He assumed co-editorship of the School for Living’s Brookville, Ohio-based Balanced Living magazine in 1962 and briefly returned to New York as associate editor of Ralph Ginzburg’s quarterly Fact: before leaving for Playboy, where he served as an associate editor from 1965 to 1971. According to Wilson, Playboy “paid me a higher salary than any other magazine at which I had worked and never expected me to become a conformist or sell my soul in return. I enjoyed my years in the Bunny Empire. I only resigned when I reached 40 and felt I could not live with myself if I didn’t make an effort to write full-time at last.” Along with frequent collaborator Robert Shea, Wilson edited the magazine’s Playboy Forum, a letters section consisting of responses to the Playboy Philosophy editorial column. During this period, he covered Timothy Leary and Richard Alpert’s Millbrook, New York-based Castalia Foundation at the instigation of Alan Watts in The Realist, cultivated important friendships with William S. Burroughs and Allen Ginsberg, and lectured at the Free University of New York on ‘Anarchist and Synergetic Politics’ in 1965. Wilson received a B.A., M.A. (1978) and Ph.D. (1981) in psychology from Paideia University, an unaccredited institution that has since closed. Wilson reworked his dissertation, and published it in 1983 as Prometheus Rising.

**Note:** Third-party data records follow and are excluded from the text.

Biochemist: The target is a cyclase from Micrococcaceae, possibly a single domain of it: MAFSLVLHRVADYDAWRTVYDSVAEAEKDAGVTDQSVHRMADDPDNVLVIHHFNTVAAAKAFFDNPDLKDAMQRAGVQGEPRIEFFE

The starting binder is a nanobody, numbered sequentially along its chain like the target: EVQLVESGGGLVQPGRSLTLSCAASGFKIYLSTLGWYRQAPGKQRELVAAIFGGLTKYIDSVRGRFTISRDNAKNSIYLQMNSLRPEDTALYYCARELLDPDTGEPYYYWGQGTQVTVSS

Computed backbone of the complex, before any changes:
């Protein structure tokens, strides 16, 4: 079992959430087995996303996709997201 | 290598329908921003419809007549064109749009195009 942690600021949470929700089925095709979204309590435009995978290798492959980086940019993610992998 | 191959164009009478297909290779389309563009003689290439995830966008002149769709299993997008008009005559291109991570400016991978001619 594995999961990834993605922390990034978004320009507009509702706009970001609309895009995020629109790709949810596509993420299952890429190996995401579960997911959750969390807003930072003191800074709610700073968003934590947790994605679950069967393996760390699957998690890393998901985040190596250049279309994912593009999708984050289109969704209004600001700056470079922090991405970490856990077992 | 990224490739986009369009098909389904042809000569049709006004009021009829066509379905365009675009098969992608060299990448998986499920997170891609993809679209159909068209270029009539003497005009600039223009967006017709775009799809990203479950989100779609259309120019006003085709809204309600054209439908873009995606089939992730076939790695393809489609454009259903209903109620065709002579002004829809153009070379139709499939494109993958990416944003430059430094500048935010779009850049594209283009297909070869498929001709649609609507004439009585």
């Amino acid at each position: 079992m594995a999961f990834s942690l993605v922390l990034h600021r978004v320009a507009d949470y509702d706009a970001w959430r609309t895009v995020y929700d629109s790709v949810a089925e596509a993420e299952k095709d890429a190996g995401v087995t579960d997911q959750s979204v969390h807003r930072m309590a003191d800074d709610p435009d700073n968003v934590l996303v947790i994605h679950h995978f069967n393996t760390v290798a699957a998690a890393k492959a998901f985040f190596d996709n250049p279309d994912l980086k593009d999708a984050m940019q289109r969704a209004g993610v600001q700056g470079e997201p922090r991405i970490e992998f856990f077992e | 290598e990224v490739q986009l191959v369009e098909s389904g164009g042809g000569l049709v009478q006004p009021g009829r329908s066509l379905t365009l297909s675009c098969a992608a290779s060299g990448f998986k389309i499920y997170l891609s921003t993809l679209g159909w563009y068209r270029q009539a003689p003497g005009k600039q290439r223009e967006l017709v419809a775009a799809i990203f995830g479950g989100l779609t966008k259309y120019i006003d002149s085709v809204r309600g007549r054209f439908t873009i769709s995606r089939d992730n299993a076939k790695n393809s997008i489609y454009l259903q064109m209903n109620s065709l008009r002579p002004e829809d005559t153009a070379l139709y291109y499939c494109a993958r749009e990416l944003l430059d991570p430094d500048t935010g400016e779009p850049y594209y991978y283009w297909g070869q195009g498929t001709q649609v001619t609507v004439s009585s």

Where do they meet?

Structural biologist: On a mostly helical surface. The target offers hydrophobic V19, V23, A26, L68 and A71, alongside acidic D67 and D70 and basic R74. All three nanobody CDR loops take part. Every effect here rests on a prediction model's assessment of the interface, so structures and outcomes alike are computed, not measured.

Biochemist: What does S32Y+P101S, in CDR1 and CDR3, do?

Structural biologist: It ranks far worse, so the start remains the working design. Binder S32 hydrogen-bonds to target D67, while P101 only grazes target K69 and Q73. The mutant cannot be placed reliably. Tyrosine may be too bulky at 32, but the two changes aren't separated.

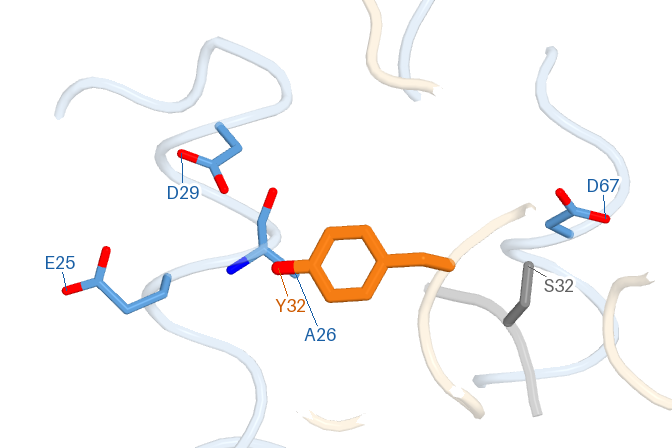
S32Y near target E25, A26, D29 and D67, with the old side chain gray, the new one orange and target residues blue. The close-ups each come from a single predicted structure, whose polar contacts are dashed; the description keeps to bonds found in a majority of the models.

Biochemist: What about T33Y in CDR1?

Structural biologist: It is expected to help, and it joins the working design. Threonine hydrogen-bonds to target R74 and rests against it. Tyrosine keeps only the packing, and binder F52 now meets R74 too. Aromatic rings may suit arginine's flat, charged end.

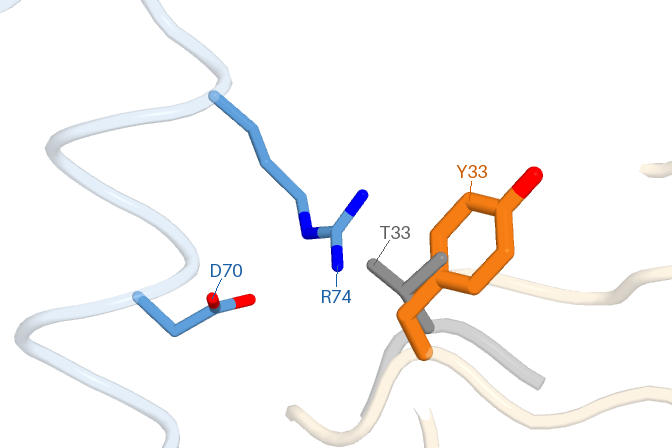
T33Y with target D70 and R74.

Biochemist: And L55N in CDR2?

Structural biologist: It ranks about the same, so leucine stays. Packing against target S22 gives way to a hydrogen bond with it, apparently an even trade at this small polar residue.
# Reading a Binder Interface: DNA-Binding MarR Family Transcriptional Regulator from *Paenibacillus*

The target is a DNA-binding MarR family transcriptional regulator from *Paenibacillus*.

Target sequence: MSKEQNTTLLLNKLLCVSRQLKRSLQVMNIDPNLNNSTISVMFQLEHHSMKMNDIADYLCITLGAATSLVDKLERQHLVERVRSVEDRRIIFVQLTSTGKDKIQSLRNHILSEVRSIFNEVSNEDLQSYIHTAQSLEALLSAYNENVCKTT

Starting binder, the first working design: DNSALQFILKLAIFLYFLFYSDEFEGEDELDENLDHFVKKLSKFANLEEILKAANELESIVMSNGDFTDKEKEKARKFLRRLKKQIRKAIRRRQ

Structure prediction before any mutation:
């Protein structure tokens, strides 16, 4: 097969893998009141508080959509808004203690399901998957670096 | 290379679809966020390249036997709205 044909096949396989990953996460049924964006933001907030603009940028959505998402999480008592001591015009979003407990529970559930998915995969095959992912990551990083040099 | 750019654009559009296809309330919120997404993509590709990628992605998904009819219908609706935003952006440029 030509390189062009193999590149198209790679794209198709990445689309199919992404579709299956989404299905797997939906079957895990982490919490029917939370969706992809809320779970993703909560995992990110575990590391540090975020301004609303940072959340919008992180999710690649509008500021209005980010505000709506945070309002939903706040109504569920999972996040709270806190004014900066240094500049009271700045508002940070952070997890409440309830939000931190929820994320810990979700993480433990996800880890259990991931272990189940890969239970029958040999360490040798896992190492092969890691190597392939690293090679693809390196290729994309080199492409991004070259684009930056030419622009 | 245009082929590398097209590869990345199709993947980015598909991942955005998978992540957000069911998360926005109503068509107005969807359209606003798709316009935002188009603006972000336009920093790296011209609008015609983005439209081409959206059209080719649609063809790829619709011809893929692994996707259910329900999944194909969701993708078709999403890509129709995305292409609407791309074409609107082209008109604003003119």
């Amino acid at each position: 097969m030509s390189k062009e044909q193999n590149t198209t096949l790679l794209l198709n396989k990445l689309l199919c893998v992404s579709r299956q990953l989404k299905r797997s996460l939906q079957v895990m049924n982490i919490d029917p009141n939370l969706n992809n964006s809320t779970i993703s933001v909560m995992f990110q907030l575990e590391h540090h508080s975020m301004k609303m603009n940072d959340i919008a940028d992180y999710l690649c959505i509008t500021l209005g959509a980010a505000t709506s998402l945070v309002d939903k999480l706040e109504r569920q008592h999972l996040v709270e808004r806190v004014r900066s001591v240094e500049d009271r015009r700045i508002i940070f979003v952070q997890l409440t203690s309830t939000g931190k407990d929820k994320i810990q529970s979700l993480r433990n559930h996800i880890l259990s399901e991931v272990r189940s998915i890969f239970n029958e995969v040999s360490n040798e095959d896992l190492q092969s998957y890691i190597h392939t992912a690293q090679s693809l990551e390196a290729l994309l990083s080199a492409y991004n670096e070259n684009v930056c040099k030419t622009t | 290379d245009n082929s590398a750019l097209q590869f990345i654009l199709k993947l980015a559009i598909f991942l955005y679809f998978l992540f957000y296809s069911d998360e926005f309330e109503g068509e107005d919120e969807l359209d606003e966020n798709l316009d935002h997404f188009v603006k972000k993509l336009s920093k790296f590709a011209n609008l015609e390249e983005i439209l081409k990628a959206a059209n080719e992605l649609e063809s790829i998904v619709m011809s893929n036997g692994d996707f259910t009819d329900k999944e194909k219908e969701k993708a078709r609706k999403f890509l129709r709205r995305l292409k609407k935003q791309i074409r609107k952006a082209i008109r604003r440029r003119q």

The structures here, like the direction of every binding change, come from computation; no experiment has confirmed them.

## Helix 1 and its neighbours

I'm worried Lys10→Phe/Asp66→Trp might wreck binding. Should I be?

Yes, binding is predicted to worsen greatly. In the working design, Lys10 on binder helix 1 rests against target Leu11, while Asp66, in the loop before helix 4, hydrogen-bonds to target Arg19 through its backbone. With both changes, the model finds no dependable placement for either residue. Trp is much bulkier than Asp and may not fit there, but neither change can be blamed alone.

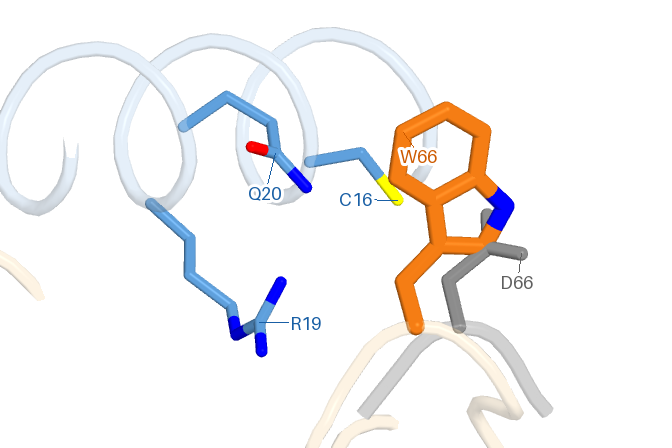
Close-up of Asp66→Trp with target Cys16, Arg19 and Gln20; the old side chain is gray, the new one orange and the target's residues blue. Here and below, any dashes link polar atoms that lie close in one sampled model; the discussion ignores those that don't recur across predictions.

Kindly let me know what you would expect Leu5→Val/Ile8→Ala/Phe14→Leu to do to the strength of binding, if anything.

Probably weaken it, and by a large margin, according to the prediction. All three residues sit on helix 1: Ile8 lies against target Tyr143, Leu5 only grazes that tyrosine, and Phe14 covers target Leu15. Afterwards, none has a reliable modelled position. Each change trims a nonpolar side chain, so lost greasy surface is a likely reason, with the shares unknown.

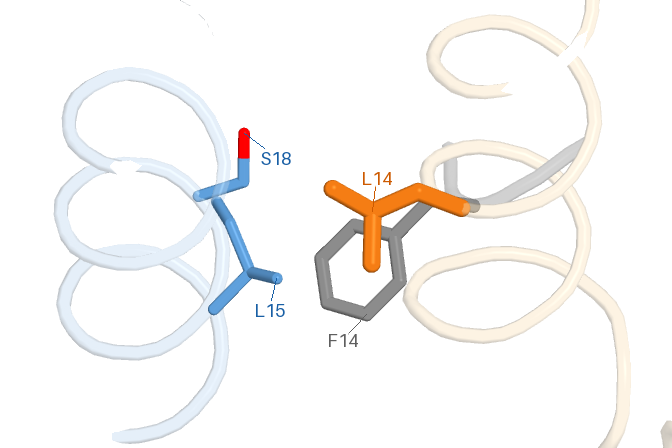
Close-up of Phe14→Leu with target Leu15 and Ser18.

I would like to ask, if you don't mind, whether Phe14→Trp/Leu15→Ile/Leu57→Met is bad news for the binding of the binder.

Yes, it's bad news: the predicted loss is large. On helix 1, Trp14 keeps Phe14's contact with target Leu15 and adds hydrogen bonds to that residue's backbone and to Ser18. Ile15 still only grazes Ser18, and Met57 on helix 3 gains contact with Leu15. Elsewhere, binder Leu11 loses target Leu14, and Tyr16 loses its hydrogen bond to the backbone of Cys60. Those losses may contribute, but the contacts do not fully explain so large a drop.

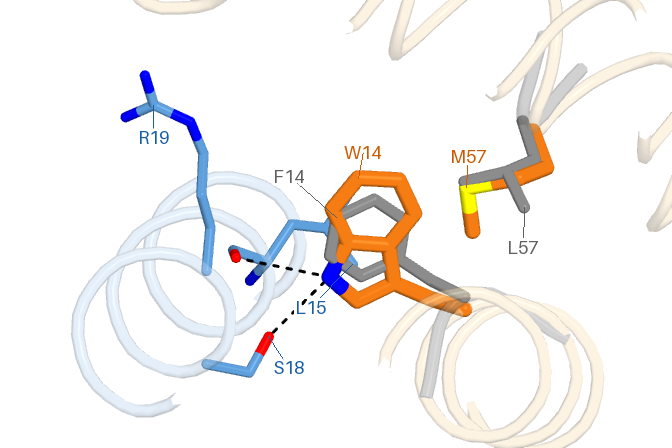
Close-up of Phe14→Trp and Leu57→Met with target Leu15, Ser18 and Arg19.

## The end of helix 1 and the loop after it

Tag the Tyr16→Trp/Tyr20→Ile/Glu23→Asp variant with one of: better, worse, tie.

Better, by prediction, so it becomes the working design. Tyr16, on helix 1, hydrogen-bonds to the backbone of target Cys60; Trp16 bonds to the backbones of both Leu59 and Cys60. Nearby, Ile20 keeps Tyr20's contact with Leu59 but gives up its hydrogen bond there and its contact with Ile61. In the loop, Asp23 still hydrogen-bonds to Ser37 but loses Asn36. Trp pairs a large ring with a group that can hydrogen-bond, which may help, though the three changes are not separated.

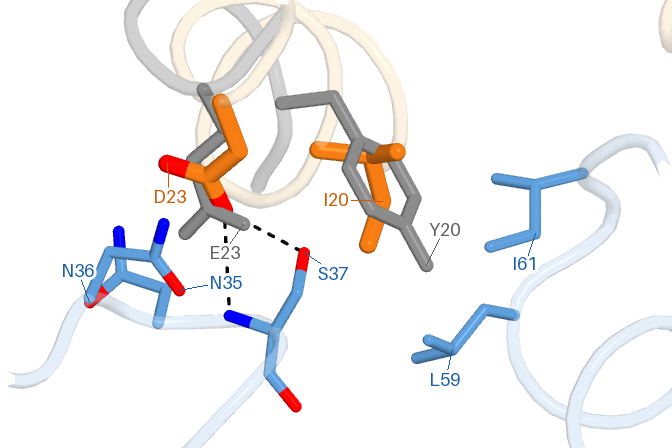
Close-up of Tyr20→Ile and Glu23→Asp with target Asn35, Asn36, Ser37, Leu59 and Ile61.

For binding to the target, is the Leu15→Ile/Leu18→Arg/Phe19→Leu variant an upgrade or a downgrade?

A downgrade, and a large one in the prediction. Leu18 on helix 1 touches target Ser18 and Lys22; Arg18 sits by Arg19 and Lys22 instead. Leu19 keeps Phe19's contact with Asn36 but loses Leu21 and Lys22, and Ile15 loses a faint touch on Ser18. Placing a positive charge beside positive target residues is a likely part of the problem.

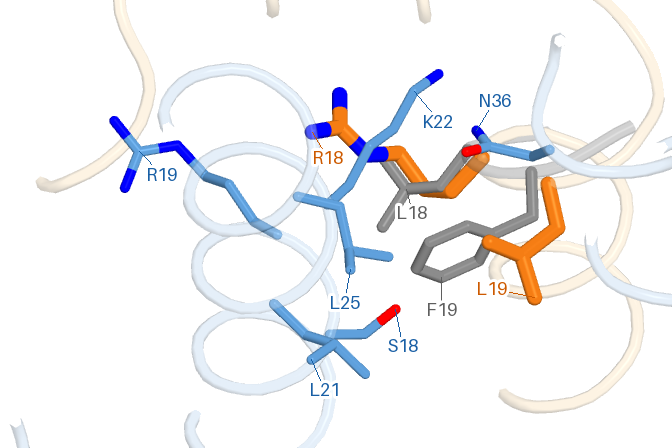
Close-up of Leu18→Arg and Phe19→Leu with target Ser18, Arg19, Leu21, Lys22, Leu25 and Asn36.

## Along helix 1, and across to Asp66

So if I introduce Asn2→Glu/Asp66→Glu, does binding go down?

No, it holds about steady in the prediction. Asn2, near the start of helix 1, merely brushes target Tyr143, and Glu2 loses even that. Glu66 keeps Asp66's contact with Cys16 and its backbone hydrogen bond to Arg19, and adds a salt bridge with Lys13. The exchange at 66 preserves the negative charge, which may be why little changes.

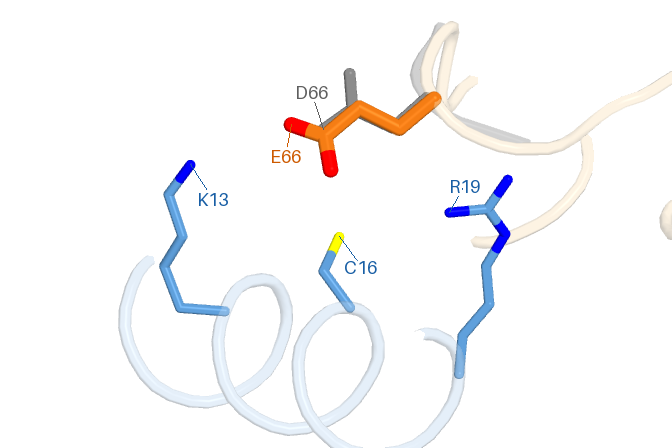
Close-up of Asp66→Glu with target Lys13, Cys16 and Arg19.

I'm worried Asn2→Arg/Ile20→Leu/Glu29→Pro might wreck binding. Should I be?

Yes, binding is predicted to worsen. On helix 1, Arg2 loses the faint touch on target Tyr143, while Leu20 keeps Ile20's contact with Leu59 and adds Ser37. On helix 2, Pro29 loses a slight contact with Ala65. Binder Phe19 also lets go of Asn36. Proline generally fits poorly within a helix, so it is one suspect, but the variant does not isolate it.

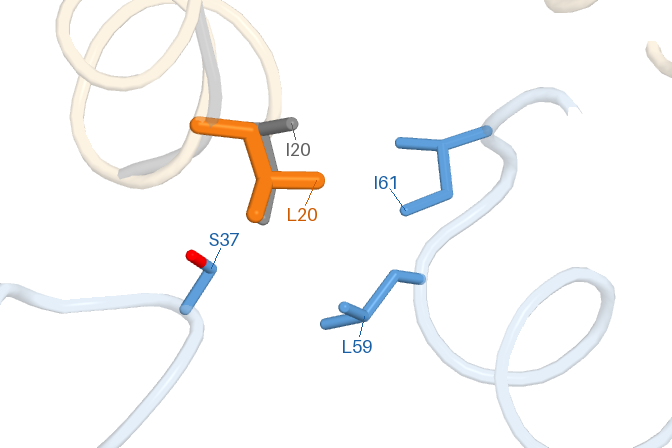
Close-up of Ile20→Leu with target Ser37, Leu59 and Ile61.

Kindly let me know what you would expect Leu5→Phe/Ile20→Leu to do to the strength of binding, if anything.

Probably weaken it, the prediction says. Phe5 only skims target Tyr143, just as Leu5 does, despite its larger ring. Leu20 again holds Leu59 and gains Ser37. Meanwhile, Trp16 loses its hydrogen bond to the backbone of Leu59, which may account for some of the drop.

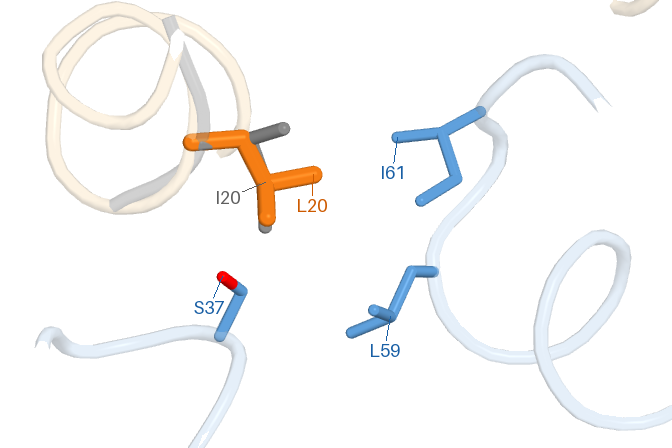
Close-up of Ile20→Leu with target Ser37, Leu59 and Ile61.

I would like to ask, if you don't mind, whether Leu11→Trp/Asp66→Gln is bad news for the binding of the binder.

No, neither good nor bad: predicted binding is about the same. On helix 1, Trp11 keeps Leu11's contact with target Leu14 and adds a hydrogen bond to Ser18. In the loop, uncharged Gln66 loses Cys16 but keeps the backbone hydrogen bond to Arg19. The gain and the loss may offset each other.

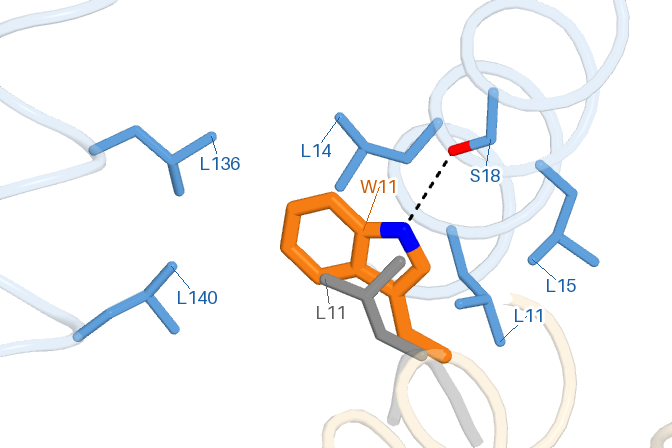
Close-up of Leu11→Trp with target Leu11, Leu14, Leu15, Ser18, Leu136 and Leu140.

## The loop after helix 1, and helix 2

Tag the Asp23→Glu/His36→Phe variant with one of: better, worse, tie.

Wilson married freelance writer and poet Arlen Riley in 1958. They had four children, including Christina Wilson Pearson and Patricia Luna Wilson. Luna was beaten to death in an apparent robbery in the store where she worked in 1976 at the age of 15, and became the first person to have her brain preserved by the Bay Area Cryonics Society. Arlen Riley Wilson died in 1999 following a series of strokes.

Among Wilson’s 35 books, and many other works, perhaps his best-known volumes remain the cult classic series The Illuminatus! Trilogy (1975), co-authored with Shea. Advertised as “a fairy tale for paranoids,” the three books—The Eye in the Pyramid, The Golden Apple, and Leviathan, soon offered as a single volume—philosophically and humorously examined, among many other themes, occult and magical symbolism and history, the counterculture of the 1960s, secret societies, data concerning H.P. Lovecraft and Aleister Crowley, and American paranoia about conspiracies and conspiracy theories. The book was intended to poke fun at the conspiratorial mindset.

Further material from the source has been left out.